*** Provided records
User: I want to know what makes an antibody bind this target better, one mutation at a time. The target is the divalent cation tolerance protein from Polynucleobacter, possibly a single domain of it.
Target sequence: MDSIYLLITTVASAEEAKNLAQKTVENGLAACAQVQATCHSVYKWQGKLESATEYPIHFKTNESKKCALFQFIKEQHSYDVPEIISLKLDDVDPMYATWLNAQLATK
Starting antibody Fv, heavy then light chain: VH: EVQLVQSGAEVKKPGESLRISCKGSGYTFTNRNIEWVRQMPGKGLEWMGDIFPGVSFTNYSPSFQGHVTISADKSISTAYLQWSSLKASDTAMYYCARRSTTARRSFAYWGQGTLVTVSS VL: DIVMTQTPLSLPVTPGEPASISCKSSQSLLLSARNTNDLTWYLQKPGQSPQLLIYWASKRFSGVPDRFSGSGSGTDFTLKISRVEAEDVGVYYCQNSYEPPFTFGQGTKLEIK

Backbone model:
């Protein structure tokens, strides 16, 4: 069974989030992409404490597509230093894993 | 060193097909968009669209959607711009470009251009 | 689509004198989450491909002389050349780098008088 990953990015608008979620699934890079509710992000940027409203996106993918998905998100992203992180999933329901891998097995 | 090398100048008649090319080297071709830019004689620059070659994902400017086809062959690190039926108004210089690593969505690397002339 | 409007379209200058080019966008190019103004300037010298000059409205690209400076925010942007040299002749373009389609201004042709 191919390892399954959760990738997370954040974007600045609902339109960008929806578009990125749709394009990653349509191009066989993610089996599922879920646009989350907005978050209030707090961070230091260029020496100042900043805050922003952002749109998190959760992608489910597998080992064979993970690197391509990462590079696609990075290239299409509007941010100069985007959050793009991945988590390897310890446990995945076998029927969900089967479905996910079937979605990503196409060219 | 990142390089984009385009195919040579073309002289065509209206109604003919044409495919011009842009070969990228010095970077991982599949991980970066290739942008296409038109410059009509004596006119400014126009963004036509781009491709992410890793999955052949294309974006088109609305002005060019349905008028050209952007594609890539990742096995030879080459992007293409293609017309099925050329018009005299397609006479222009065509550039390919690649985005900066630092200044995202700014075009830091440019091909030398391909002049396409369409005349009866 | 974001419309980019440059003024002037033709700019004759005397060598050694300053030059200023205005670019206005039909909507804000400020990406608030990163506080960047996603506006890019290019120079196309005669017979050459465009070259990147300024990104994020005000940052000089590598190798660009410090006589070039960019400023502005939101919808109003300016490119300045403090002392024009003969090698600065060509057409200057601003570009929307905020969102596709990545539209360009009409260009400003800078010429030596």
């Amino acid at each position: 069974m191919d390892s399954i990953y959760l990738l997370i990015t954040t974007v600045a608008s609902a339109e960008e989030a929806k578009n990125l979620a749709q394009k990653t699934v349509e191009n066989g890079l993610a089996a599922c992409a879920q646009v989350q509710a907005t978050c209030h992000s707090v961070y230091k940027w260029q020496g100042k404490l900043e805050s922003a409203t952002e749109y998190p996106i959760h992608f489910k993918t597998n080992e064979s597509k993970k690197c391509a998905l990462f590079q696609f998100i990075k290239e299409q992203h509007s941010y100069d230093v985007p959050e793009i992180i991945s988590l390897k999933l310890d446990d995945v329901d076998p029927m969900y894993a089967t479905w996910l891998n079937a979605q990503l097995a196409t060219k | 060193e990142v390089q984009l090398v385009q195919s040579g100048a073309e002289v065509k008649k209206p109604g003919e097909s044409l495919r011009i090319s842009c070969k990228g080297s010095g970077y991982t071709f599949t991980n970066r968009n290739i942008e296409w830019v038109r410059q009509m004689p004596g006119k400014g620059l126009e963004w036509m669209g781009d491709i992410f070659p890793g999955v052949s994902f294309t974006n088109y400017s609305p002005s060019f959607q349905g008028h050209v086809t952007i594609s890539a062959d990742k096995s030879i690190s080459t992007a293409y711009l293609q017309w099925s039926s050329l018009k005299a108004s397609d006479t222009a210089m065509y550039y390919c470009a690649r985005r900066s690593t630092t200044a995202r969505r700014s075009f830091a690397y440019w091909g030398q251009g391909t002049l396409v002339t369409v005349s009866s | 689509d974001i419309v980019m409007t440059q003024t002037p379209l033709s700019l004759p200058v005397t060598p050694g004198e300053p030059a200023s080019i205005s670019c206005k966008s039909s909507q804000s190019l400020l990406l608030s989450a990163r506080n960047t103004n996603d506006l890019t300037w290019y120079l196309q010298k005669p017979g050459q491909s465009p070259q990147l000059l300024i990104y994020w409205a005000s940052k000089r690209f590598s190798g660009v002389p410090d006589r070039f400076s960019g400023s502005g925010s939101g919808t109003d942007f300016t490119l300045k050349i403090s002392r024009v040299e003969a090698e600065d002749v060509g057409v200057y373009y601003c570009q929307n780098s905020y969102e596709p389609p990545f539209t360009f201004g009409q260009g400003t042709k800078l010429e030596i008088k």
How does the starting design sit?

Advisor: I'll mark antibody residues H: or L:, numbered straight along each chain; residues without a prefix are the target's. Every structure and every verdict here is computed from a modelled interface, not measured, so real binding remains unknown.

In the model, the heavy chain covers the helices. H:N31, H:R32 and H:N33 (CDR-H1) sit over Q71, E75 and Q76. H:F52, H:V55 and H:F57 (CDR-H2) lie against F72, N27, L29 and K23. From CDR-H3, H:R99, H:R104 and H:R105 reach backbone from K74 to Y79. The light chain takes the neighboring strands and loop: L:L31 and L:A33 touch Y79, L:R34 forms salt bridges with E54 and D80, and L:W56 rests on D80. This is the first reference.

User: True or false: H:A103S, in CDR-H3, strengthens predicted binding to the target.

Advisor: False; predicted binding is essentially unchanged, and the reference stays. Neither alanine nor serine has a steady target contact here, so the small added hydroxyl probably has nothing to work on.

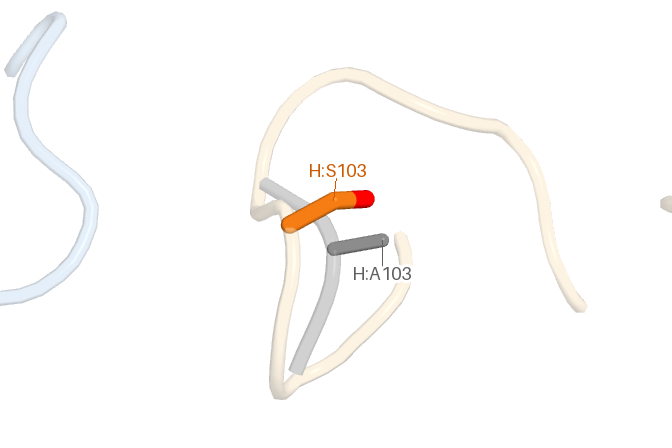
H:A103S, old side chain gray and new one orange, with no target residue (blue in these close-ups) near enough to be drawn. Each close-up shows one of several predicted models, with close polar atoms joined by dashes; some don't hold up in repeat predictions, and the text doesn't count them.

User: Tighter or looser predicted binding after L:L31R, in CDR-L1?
******
- **Task statement**:
Select all lines in the listing above where the word "binding" appears, and show them.

- **Solved problem**:
Advisor: I'll mark antibody residues H: or L:, numbered straight along each chain; residues without a prefix are the target's. Every structure and every verdict here is computed from a modelled interface, not measured, so real binding remains unknown.
User: True or false: H:A103S, in CDR-H3, strengthens predicted binding to the target.
Advisor: False; predicted binding is essentially unchanged, and the reference stays. Neither alanine nor serine has a steady target contact here, so the small added hydroxyl probably has nothing to work on.
User: Tighter or looser predicted binding after L:L31R, in CDR-L1?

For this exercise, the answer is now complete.